« celui qui veut être le plus grand, qu’il se fasse le serviteur de tous ! »

Le père Yannick Lallemand

« Le père Yannick Lallemand était en manœuvre dans les montagnes corses le 17 mai 1978. L’aumônier militaire avait alors dans son diocèse trois unités stationnées dans l’île, dont le 2erégiment étranger de parachutistes, en garnison à Calvi. La marche se termine dans une gorge où les radios ne captent pas. Ce n’est qu’à la fin de la journée qu’une estafette le retrouve pour le ramener d’urgence en Balagne. » le Figaro

Mais qui est le père Yannick Lallemand?

A partir de juillet 1958 l’aspirant de réserve Yannick Lallemand servit comme officier du contingent lors des évènements en Algérie, en tant que chef de section dans un commando de chasse (Kimono 36 ou K36.) Il s’y distingue rapidement et finit la guerre d’Algérie avec le grade de lieutenant de réserve titulaire de deux citations.

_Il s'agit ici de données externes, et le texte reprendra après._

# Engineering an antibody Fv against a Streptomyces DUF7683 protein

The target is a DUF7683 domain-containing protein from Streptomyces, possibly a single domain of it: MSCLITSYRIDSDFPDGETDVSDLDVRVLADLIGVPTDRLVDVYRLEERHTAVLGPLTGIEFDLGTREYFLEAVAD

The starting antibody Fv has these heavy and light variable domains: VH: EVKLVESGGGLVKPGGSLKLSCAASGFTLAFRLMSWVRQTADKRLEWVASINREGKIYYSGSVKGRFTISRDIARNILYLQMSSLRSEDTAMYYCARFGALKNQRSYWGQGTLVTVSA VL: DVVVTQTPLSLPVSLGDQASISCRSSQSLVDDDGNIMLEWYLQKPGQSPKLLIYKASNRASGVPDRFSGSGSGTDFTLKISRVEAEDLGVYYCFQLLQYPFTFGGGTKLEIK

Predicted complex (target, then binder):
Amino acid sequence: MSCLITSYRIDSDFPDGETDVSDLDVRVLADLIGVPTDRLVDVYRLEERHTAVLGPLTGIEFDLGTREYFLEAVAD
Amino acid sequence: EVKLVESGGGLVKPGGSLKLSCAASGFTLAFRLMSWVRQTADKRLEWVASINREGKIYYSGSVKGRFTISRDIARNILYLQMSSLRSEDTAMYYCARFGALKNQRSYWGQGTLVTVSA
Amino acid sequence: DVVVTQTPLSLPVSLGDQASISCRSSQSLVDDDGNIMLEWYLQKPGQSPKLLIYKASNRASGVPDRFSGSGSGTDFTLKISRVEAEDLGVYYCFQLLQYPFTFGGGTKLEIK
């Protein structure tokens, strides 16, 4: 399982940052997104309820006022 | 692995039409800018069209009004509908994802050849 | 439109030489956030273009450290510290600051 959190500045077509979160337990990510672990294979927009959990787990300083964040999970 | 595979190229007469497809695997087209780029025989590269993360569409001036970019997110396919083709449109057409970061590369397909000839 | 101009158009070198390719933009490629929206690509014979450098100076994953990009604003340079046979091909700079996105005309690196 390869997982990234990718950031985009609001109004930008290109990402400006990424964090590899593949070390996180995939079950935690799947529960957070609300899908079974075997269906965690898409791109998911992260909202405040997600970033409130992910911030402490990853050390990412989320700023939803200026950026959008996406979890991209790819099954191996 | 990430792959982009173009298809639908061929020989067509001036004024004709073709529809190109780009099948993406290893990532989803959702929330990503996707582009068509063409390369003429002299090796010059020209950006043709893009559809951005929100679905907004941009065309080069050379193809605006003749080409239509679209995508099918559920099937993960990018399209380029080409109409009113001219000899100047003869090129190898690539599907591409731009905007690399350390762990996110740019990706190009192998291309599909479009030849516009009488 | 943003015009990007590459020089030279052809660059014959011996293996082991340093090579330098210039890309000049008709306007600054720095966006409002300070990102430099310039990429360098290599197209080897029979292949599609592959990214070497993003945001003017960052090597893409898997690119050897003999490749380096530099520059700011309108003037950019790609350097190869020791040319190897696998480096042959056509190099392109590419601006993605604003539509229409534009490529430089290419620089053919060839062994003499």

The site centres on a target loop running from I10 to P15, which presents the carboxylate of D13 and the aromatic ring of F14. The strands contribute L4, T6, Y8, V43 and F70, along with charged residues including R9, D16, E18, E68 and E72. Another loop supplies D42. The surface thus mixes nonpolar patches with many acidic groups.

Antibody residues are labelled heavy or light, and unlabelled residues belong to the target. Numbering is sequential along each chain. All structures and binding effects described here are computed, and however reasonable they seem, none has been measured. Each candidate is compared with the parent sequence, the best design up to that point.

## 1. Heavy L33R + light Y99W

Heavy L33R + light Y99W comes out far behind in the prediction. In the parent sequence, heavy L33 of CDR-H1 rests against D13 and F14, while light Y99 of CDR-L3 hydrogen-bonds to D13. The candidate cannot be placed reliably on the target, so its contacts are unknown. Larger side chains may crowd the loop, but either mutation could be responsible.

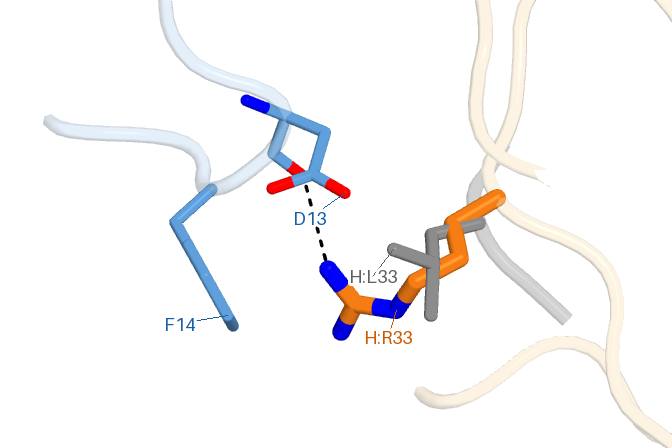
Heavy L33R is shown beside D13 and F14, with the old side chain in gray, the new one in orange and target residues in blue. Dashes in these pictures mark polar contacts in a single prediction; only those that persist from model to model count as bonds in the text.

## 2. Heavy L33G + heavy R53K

A l’issue de sa période militaire le séminariste devenu Lieutenant répond à l’appel de sa première vocation ; il est ordonné prêtre en 1963.

 Il choisit et embrasse la carrière d’aumônier militaire pour être est affecté au 4° REI où son charisme lui vaudra par la suite le surnom dans la Légion de « Le Padré »


En 1981 il quitte une première fois la Légion pour le 1er RCP de PAU, régiment qu’il aura à accompagner dans la douleur et dans l’épreuve lors du lâche attentat de Drakkar du 23 octobre 1983 à Beyrouth au Liban.

Malgré l’annonce entre temps de son affectation au 3ème RPIMa de Carcassone, il obtient de rester quelques temps à Beyrouth pour aider spirituellement les victimes de l’attentat ainsi que physiquement les secouristes. Il sera d’ailleurs cité pour son obstination dans la recherche des survivants.

En 1984 et en 1986, il participe aux opérations Manta et Epervier, au cours desquelles il est encore cité. Après ses séjours au Tchad il est affecté en Nouvelle-Calédonie, puis en République centrafricaine.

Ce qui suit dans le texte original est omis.